- **Data extracts**

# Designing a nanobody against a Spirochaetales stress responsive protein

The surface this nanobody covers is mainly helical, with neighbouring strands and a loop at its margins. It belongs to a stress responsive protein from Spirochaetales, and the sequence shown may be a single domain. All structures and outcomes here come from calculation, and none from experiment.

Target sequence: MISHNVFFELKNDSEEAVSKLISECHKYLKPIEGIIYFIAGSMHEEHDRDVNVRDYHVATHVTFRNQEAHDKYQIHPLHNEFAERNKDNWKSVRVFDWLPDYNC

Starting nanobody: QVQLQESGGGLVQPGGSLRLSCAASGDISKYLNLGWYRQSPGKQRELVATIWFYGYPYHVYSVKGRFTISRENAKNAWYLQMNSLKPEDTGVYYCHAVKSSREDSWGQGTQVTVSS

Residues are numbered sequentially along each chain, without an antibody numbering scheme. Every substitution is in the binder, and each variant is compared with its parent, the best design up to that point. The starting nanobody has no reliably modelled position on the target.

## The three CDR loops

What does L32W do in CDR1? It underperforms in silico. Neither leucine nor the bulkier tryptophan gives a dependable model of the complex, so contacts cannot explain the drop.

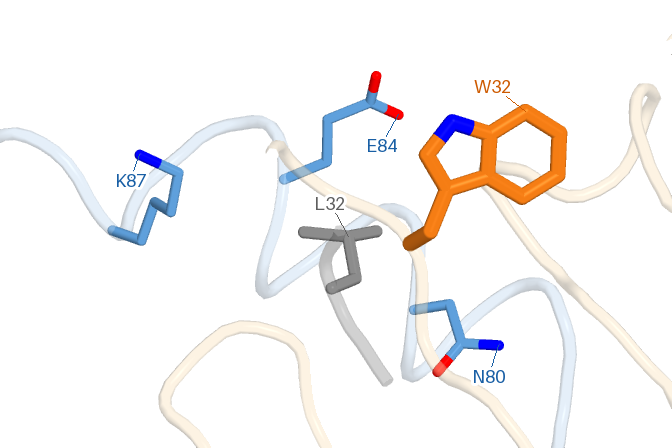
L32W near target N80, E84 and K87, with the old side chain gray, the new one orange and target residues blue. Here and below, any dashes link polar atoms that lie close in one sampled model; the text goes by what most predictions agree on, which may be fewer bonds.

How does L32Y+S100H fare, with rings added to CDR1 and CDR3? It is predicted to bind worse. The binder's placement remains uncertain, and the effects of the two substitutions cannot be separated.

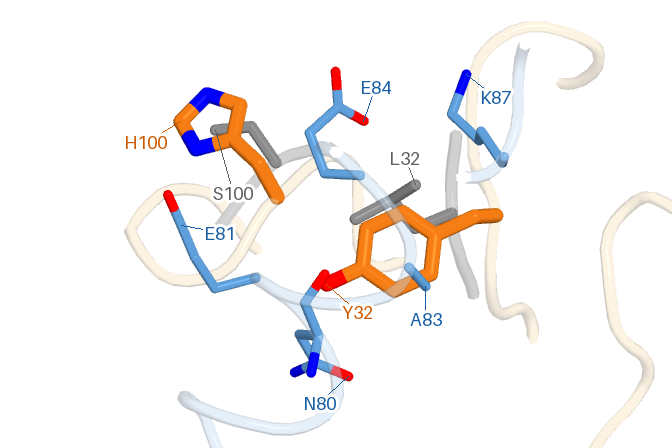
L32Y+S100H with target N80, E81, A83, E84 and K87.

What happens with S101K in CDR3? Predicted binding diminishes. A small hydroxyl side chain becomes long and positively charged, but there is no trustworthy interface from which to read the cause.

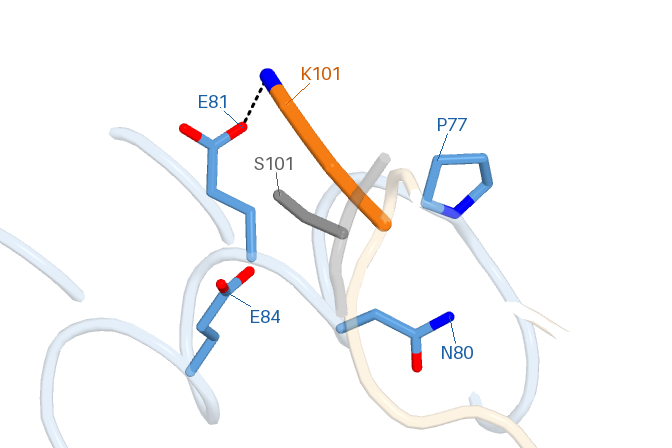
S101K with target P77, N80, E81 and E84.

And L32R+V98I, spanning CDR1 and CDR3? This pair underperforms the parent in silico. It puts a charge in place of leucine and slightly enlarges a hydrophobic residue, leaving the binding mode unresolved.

- **Exercise aim**
From the line containing "The surface this" down to the line containing "## The three CDR loops" in the material above, reproduce every line exactly, including the two end lines.

- **Problem solution**
The surface this nanobody covers is mainly helical, with neighbouring strands and a loop at its margins. It belongs to a stress responsive protein from Spirochaetales, and the sequence shown may be a single domain. All structures and outcomes here come from calculation, and none from experiment.

Target sequence: MISHNVFFELKNDSEEAVSKLISECHKYLKPIEGIIYFIAGSMHEEHDRDVNVRDYHVATHVTFRNQEAHDKYQIHPLHNEFAERNKDNWKSVRVFDWLPDYNC

Starting nanobody: QVQLQESGGGLVQPGGSLRLSCAASGDISKYLNLGWYRQSPGKQRELVATIWFYGYPYHVYSVKGRFTISRENAKNAWYLQMNSLKPEDTGVYYCHAVKSSREDSWGQGTQVTVSS

Residues are numbered sequentially along each chain, without an antibody numbering scheme. Every substitution is in the binder, and each variant is compared with its parent, the best design up to that point. The starting nanobody has no reliably modelled position on the target.

## The three CDR loops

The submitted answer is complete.